Pricing runs in the $$ range for an airport: coffee costs more than downtown Rochester, and pastries land in the $3–$5 band. Reviews on Google call the coffee “fine” and “did the job,” but several note it’s only average quality for what you pay. If you care more about speed than flavor notes, it works; if you’re picky about espresso, keep expectations in check.
Food choices stay thin: posters describe “mostly coffee and pastries, not a real breakfast,” so assume muffins, cookies, maybe a wrapped sandwich or two rather than hot eggs or made-to-order items. A few flyers mention grabbing packaged snacks for a short hop, then holding out for a real meal at the next airport. If you want actual Italian ristorante dishes, this isn’t it.

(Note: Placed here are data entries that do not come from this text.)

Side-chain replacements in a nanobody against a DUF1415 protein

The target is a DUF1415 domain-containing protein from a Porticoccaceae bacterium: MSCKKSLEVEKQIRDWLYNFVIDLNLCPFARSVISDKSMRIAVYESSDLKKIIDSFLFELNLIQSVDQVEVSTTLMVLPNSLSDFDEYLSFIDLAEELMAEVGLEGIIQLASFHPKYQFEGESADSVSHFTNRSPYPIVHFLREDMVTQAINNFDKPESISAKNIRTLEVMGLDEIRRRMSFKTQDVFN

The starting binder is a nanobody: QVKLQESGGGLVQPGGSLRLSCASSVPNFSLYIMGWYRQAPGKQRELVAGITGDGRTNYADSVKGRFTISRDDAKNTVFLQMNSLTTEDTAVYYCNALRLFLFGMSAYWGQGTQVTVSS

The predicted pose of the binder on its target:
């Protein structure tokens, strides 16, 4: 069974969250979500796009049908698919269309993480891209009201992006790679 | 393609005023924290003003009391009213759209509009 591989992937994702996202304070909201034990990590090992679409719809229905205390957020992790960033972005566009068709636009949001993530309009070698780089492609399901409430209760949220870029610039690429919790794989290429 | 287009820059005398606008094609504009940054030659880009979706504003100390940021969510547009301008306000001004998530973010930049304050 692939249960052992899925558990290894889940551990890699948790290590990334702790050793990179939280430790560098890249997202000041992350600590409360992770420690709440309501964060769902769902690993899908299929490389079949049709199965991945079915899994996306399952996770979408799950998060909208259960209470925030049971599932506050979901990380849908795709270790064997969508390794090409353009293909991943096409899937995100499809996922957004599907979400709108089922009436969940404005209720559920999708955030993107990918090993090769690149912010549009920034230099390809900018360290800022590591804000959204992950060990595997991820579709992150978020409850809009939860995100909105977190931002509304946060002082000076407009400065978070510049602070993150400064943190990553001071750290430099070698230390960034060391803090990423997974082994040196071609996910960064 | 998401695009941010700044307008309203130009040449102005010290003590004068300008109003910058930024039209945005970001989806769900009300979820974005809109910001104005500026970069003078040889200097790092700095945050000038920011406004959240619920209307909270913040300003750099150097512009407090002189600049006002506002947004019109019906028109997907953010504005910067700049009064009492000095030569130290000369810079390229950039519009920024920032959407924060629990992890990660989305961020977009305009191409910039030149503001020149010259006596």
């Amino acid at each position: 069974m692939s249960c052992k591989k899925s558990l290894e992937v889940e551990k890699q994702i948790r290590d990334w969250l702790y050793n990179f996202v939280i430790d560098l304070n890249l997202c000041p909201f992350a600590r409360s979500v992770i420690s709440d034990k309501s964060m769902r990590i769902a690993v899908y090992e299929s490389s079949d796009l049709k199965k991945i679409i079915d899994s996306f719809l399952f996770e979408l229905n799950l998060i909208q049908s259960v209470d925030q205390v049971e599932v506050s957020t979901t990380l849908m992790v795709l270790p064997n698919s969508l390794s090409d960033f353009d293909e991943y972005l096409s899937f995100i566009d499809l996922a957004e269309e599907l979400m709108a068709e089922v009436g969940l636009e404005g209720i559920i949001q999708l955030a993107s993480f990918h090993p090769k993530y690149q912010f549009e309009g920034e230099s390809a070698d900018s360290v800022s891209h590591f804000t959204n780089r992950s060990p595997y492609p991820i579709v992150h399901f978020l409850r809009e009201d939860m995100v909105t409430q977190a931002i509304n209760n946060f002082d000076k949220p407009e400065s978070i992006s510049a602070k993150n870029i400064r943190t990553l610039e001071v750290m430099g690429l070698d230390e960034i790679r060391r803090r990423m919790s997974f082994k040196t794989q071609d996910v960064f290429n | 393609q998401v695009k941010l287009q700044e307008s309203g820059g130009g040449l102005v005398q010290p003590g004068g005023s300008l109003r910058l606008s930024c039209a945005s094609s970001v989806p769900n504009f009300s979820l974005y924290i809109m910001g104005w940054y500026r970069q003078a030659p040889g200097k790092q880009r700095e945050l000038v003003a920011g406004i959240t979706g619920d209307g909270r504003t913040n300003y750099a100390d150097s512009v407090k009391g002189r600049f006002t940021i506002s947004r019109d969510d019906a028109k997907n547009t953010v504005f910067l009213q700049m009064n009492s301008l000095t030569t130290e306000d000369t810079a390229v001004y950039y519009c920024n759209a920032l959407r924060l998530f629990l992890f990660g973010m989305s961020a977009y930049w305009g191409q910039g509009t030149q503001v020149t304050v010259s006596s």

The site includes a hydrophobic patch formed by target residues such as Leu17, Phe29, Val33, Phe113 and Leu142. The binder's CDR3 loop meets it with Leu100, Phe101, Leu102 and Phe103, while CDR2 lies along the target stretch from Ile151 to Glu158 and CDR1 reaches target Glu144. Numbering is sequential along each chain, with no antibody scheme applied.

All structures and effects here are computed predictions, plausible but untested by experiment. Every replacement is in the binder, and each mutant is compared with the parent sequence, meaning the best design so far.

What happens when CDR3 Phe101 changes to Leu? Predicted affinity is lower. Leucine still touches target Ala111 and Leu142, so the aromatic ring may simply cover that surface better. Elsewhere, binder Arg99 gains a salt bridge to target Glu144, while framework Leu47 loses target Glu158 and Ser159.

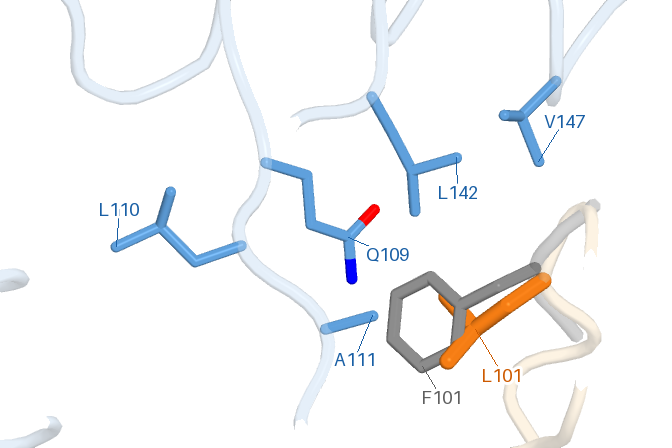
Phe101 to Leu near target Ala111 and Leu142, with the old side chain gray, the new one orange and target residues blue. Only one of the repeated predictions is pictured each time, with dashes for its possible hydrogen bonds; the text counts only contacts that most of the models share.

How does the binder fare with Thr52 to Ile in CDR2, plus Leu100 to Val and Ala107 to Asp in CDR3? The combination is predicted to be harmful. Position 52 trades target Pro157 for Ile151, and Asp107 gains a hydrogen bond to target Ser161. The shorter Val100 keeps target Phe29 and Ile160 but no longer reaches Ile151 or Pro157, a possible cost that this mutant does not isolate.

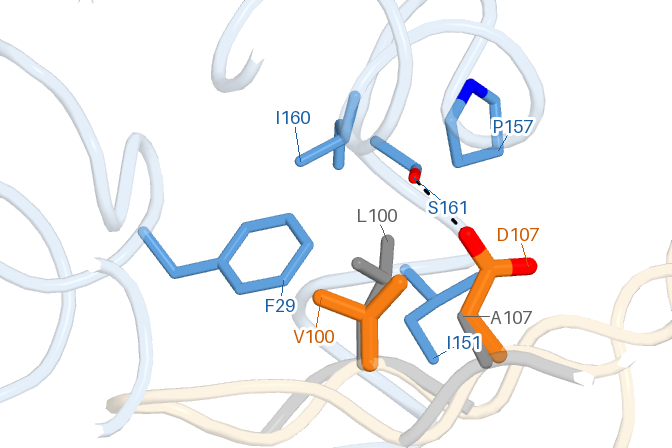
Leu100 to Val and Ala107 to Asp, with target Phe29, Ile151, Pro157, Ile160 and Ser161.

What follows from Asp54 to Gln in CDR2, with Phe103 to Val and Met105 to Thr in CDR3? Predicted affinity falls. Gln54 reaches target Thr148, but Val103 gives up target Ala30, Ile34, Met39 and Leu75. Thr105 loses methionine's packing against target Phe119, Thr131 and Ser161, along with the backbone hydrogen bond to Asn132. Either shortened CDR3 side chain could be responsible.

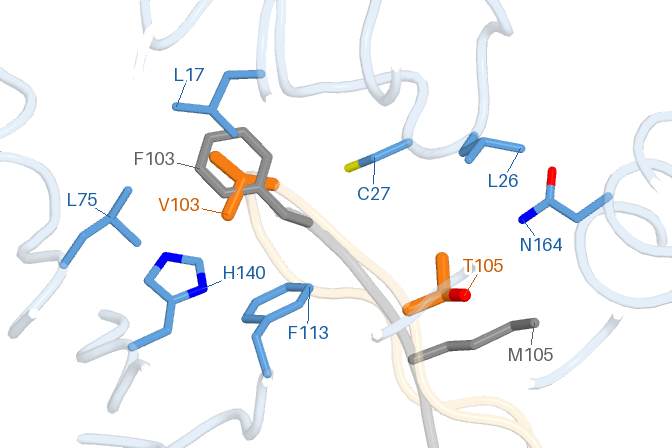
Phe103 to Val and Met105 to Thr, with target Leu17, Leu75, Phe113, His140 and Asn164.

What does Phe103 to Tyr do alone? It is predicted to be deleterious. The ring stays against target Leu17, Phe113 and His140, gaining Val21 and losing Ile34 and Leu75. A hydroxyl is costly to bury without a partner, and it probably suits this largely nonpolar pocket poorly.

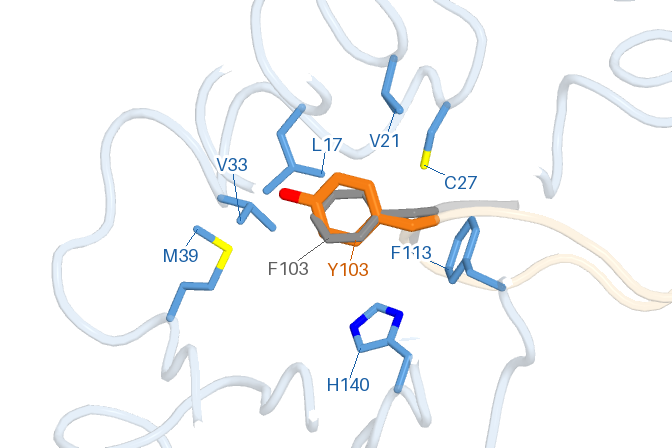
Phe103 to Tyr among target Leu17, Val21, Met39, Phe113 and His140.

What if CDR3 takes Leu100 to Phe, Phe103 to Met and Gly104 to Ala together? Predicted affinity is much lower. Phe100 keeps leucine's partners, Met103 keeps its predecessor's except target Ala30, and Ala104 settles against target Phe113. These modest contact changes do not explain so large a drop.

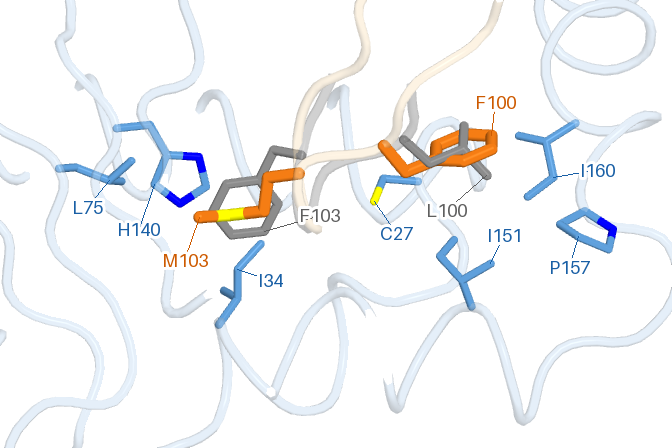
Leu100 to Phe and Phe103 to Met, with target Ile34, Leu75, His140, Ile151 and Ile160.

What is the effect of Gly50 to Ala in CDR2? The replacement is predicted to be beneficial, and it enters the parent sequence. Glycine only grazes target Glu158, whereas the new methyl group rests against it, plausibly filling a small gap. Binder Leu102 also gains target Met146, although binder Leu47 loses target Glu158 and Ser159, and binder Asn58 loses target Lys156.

Regular ROC commuters say they still aim for Dunkin’ near the other gates, only diverting to Gusto when they see that orange-and-pink line balloon to 20–30 people. In those mornings, Gusto’s smaller queue by G8 can cut your wait to 3–5 minutes. Figure on a basic coffee and pastry handoff in under 2 minutes once you reach the front.
Watch out for: limited seating and nowhere to properly camp with a laptop; this is a stand, not a café. Also, hours “vary,” so don’t count on it for late-night flights after 9 p.m. Smart move: if your boarding pass shows G8–G10, glance at Dunkin’ as you pass; if the line’s crazy, double back to Gusto and be done.